▶ Task brief: Show every line below where "phosphatase" can be found.

Given records Block Start

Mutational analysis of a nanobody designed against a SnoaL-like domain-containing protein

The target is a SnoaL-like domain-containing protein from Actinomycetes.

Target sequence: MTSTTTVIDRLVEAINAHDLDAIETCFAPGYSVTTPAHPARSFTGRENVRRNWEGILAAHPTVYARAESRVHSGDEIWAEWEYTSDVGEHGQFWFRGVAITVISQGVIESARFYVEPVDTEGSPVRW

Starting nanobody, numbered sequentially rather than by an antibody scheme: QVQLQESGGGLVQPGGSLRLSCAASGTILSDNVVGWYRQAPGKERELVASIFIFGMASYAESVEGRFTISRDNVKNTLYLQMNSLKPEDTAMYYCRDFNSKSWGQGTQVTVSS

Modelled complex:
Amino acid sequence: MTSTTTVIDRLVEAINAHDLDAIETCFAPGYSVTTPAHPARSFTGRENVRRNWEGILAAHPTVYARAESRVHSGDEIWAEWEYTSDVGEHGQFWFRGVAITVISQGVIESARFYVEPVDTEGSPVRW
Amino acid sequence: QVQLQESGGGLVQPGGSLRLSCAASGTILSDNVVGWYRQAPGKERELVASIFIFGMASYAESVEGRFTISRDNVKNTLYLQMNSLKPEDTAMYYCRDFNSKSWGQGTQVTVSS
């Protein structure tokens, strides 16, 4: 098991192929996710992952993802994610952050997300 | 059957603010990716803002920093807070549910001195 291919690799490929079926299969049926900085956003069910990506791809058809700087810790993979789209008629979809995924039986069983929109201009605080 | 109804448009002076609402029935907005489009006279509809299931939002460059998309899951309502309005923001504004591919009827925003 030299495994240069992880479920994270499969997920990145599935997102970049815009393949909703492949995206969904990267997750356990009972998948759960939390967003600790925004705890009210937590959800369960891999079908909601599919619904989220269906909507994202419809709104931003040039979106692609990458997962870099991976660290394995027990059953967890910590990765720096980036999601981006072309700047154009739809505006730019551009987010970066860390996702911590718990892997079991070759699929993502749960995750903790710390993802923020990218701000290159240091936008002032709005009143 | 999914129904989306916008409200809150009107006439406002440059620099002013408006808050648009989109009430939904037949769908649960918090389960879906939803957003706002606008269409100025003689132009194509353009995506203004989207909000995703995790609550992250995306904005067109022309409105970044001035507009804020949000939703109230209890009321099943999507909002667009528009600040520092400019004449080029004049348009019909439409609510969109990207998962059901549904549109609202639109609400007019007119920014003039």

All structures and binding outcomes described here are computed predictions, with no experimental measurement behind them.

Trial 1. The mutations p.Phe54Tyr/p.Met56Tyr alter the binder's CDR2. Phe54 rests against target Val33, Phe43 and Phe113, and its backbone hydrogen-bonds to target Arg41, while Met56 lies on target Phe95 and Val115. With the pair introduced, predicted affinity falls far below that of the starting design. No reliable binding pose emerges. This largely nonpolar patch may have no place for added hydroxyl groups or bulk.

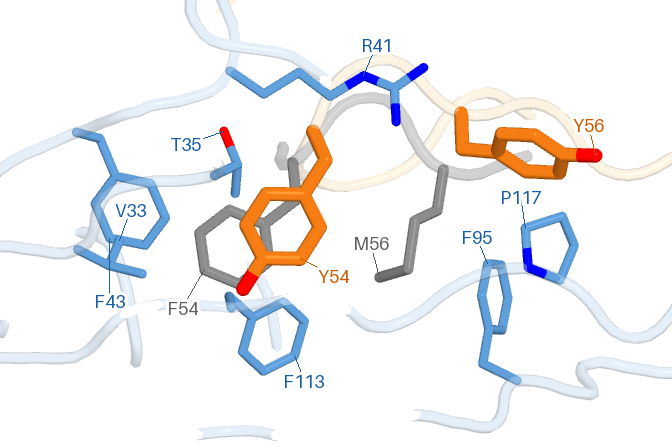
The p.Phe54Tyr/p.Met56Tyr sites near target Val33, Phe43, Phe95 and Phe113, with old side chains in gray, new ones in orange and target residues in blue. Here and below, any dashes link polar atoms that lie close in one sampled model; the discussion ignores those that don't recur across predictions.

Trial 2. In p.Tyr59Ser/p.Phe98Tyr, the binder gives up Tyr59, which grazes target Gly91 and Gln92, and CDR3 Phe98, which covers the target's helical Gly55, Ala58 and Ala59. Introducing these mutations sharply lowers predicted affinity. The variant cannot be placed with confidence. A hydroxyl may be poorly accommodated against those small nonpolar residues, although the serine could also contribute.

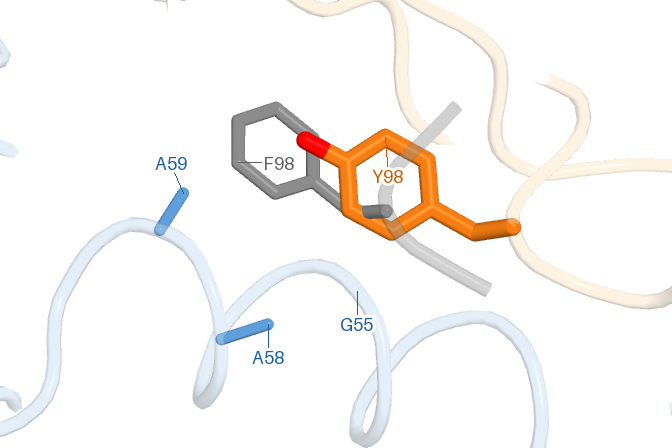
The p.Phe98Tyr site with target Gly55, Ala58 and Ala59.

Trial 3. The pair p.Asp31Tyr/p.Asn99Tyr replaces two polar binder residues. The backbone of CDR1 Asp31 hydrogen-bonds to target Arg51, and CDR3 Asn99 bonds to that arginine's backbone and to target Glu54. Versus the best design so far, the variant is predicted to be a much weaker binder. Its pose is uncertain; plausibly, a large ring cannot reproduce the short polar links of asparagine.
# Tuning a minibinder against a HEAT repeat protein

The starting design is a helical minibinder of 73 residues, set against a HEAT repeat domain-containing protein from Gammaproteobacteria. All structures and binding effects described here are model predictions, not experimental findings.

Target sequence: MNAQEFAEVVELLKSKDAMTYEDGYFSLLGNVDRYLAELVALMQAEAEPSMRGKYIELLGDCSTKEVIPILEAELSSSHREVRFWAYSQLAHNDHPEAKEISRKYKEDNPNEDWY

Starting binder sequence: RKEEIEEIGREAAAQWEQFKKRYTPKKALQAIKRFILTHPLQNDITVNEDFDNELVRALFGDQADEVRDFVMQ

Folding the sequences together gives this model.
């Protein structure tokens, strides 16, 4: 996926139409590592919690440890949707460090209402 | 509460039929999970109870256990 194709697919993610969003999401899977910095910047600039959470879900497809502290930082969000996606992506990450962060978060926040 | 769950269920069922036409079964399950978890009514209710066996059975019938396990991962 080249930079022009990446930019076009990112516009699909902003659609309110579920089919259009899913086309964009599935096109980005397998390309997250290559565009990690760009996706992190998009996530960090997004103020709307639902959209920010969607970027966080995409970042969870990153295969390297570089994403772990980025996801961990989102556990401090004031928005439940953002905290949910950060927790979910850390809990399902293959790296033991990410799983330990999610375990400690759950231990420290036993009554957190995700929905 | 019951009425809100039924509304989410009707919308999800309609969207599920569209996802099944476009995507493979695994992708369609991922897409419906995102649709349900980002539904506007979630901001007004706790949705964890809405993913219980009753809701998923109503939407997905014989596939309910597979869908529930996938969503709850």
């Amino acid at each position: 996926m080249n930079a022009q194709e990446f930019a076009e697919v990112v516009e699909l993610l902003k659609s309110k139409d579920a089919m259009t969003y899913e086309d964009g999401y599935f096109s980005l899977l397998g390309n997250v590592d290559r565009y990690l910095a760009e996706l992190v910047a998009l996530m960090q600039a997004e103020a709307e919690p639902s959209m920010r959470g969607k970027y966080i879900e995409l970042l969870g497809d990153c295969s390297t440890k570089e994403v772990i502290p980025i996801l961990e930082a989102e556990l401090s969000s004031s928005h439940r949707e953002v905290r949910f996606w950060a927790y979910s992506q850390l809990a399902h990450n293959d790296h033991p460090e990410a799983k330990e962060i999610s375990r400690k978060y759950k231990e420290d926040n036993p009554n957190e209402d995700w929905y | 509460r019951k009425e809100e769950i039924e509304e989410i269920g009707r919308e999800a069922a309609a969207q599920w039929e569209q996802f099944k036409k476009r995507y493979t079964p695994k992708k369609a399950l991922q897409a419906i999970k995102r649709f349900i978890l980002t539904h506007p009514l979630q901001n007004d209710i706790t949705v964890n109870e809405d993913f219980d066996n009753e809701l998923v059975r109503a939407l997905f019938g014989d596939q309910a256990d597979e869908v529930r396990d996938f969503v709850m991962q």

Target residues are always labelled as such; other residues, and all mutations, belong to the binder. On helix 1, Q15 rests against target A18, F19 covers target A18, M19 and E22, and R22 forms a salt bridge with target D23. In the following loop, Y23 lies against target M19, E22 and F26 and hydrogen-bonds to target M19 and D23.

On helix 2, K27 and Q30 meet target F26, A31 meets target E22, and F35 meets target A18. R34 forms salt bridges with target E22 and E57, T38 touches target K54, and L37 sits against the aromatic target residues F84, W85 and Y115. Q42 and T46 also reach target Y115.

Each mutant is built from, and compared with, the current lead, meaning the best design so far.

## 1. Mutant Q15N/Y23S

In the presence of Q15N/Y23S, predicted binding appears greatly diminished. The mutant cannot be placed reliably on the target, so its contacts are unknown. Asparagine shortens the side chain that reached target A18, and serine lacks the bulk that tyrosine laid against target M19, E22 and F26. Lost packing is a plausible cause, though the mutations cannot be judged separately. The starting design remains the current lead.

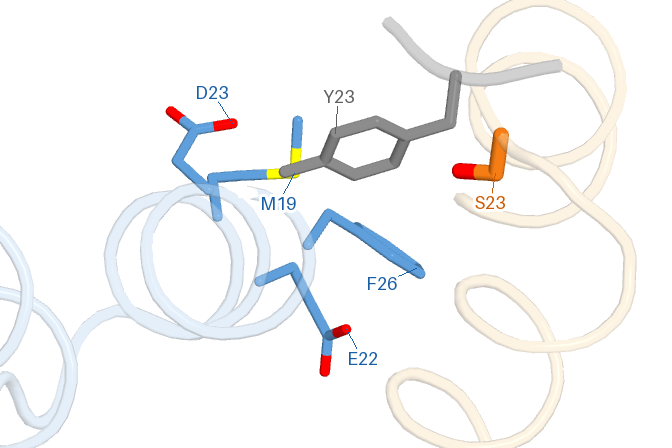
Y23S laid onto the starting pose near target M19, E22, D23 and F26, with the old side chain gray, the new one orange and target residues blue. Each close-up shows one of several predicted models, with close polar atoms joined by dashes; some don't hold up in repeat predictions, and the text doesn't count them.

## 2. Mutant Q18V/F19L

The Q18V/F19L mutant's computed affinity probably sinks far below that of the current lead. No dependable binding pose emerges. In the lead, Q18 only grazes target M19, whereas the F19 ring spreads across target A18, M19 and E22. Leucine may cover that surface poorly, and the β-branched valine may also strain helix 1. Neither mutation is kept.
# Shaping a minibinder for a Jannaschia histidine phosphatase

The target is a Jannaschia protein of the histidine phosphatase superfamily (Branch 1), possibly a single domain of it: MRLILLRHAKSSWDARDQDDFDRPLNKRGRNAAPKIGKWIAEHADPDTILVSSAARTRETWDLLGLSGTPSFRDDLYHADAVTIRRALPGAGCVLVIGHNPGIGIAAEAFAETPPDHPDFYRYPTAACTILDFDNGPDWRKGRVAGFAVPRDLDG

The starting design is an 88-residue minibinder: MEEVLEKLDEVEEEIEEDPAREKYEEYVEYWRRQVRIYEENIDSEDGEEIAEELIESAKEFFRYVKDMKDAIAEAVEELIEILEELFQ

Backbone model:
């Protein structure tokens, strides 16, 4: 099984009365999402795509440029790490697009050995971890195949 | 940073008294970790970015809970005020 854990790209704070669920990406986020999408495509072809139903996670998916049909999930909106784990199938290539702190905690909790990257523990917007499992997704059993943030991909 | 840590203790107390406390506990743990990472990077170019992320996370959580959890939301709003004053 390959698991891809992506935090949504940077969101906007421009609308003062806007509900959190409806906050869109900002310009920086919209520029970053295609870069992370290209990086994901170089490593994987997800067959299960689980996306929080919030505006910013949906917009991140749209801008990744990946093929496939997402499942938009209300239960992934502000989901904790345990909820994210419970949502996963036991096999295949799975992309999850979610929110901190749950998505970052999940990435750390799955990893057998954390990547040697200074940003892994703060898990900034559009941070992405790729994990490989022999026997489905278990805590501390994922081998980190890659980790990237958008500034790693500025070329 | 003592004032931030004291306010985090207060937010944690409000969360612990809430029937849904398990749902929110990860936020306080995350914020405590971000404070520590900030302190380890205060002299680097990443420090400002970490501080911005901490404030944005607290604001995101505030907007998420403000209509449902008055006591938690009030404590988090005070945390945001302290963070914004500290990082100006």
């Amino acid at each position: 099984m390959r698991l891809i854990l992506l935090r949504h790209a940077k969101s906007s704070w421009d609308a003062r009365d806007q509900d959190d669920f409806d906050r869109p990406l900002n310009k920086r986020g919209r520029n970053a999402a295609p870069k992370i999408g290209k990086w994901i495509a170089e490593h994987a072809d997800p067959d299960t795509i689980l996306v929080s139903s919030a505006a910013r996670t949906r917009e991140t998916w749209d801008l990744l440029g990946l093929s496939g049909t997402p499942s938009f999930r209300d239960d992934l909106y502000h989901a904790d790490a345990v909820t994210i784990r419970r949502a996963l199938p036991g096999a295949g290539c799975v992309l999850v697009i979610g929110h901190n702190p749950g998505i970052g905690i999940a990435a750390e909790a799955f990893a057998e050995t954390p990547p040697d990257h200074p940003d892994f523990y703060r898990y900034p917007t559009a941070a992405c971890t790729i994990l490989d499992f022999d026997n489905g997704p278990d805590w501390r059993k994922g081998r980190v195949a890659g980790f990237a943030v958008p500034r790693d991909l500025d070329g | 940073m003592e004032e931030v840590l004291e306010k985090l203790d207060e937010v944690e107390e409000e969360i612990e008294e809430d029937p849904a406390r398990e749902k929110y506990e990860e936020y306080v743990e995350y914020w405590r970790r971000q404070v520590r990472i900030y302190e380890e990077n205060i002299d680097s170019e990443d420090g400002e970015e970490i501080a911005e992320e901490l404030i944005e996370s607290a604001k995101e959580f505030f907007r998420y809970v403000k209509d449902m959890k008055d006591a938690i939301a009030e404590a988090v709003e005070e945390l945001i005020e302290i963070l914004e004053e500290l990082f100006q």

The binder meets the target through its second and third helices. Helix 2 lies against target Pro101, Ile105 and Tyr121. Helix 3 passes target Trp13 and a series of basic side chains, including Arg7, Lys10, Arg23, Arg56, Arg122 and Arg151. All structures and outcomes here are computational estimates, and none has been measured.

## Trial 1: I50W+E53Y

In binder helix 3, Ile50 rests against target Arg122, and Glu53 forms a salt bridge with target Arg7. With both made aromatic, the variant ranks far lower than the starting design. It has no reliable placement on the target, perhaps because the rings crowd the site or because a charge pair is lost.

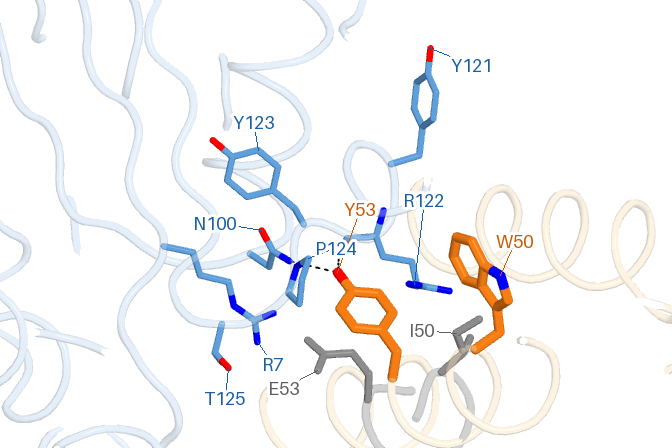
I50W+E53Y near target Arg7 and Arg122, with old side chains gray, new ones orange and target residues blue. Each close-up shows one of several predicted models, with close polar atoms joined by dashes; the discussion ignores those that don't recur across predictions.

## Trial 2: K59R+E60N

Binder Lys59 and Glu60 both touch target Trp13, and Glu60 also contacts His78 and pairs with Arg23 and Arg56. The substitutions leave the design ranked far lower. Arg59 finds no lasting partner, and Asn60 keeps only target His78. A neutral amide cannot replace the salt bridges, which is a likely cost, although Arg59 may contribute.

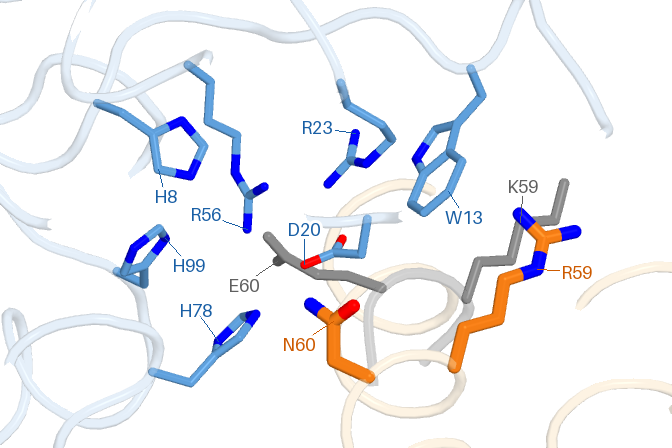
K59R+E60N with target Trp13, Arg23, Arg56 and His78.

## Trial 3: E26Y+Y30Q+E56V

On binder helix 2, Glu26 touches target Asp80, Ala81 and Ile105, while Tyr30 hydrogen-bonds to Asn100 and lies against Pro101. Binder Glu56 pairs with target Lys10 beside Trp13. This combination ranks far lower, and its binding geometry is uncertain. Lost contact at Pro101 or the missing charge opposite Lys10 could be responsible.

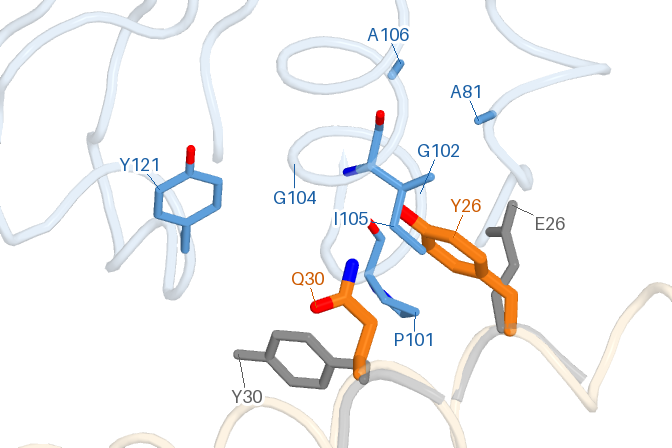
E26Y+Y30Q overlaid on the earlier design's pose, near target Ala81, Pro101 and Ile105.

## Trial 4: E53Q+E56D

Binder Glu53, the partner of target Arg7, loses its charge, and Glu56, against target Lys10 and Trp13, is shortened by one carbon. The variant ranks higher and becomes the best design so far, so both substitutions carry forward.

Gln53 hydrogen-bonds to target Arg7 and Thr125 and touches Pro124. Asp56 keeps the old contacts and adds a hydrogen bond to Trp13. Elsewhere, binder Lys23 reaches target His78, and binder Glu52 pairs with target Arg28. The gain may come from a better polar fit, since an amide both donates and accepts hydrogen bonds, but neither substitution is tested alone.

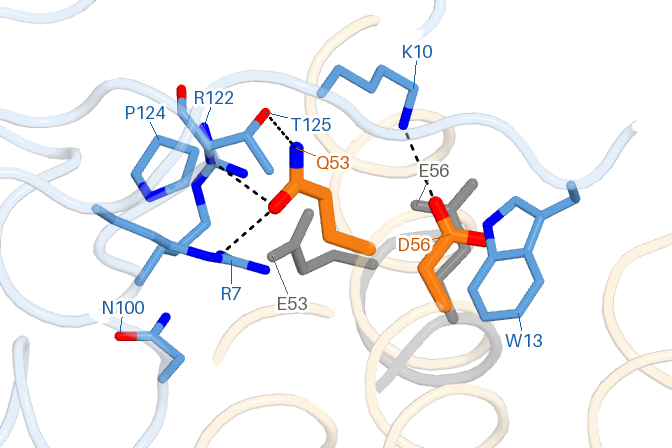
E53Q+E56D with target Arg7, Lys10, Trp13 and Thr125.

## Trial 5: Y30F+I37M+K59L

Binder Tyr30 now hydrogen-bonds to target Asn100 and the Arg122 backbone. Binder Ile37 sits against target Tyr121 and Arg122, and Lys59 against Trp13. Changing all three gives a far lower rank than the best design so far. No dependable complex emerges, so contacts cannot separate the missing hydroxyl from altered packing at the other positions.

Given records Block End

▶ Answer to this problem:
# Shaping a minibinder for a Jannaschia histidine phosphatase
The target is a Jannaschia protein of the histidine phosphatase superfamily (Branch 1), possibly a single domain of it: MRLILLRHAKSSWDARDQDDFDRPLNKRGRNAAPKIGKWIAEHADPDTILVSSAARTRETWDLLGLSGTPSFRDDLYHADAVTIRRALPGAGCVLVIGHNPGIGIAAEAFAETPPDHPDFYRYPTAACTILDFDNGPDWRKGRVAGFAVPRDLDG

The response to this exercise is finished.